Auch wenn noch niemand die genauen Kosten beziffern kann, eines ist klar: Die Vorlage wird einen massiven Prämienschub zur Folge haben. Wie Sie das Ihren Wählerinnen und Wählern beibringen wollen, ist mir schleierhaft. Und natürlich, zu schlechter Letzt, dürfen die Gewerkschaften den Vollzug kontrollieren und erhalten dafür wiederum Millionen, mit welchen sie uns dann bei jedem Abstimmungskampf das Leben schwer machen können.
Man macht eigentlich gar kein Gesetz zum Schutz der Pflegenden, sondern man macht es, um sich einmal mehr richtig unanständig die Taschen zu füllen. Und natürlich wird die Pflege komplett verakademisiert. Bald braucht es einen Bachelor, um einen Nachttopf fachgerecht auszuleeren. Es wird uns mit der Umsetzung dieser Initiative kein zusätzliches Personal in der Pflege beschert, weil durch diese Erleichterungen alles gerade wieder ausgeglichen wird. Kürzere Arbeitszeit, grosszügigere Regelungen, höhere Zuschläge - das gibt am Schluss mehr Bedarf an Leuten, nicht weniger.
Nicht nur wir von der SVP haben Angst vor diesem Sonderfall-Bundesgesetz. Auch die Verbände sind alarmiert. Sie sagen nämlich: Es wird ein Weg beschritten, der unüblich ist und einen schweren Eingriff in die Sozialpartnerschaft darstellt. Das Arbeitsgesetz hat den Anspruch, für den Gesundheitsschutz aller Mitarbeitenden zu sorgen, und in der Pflege soll nun plötzlich ein ganz eigener Weg beschritten werden. Hier liegt ein Sonderfall vor. Es wird unbezahlbar - glauben Sie mir.

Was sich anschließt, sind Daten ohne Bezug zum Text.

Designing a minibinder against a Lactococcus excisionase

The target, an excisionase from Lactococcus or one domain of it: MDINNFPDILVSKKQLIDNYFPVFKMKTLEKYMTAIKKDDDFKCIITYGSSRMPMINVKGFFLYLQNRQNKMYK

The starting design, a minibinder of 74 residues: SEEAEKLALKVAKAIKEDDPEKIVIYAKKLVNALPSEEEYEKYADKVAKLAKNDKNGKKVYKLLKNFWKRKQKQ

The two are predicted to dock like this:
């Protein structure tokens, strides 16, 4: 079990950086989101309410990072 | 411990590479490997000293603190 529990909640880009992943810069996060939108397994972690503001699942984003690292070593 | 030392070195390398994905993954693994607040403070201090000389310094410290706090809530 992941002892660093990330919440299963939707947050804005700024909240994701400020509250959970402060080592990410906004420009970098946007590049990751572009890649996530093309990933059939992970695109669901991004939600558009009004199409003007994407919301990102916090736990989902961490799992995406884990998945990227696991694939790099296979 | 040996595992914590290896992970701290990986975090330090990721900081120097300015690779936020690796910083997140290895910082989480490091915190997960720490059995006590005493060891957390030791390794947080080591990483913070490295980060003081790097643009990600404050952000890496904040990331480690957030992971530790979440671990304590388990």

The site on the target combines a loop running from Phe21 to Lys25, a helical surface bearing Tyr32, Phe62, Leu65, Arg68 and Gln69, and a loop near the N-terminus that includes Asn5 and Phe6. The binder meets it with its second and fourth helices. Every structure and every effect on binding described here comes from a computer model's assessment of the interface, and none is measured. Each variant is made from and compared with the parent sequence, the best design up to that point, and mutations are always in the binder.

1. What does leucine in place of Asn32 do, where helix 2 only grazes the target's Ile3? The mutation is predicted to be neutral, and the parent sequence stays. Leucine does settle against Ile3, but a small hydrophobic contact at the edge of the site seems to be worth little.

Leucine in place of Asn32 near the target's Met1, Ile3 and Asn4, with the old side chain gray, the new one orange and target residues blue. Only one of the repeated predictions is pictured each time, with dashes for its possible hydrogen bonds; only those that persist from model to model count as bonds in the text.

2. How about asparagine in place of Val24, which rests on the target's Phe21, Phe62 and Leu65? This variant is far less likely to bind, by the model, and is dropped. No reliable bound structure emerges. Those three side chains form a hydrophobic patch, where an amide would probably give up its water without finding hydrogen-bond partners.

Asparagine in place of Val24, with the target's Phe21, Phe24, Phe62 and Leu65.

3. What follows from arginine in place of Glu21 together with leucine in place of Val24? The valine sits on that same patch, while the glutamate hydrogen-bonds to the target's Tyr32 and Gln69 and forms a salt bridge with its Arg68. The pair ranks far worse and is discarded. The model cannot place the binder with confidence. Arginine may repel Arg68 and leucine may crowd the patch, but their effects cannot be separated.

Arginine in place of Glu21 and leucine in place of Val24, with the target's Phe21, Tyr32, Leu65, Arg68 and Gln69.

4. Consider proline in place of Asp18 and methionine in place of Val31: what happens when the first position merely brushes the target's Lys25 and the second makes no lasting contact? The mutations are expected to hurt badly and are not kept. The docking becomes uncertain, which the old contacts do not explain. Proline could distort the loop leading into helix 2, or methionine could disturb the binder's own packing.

Wenn daraufhin die anderen Berufe, zumindest im Gesundheitsbereich, alle die gleichen Rechte fordern, dann gute Nacht! Hat denn jemand das Gefühl, dass die anderen Angestellten der gleichen Institution, zum Beispiel die Putzfrau oder wer auch immer dort in der Küche arbeitet, nicht die gleichen Rechte wollen? Wenn Sie diese Büchse der Pandora jetzt öffnen, bringen Sie sie nie mehr zu.
Kein Wunder, dass wir die Rückweisung an den Bundesrat fordern. Es sei ihnen gegönnt, aber dann sagen Sie bitte, wie wir das bezahlen können - nicht wie bei der 13.[NB]AHV-Rente. Wir müssen die Mehrkosten bei der Grundversicherung einsparen; damit hätten wir wenigstens dieses unbezahlbare Gesetz einigermassen kompensiert.
Helfen Sie also mit, die Vorlage mit diesem Auftrag an den Bundesrat zurückzuweisen.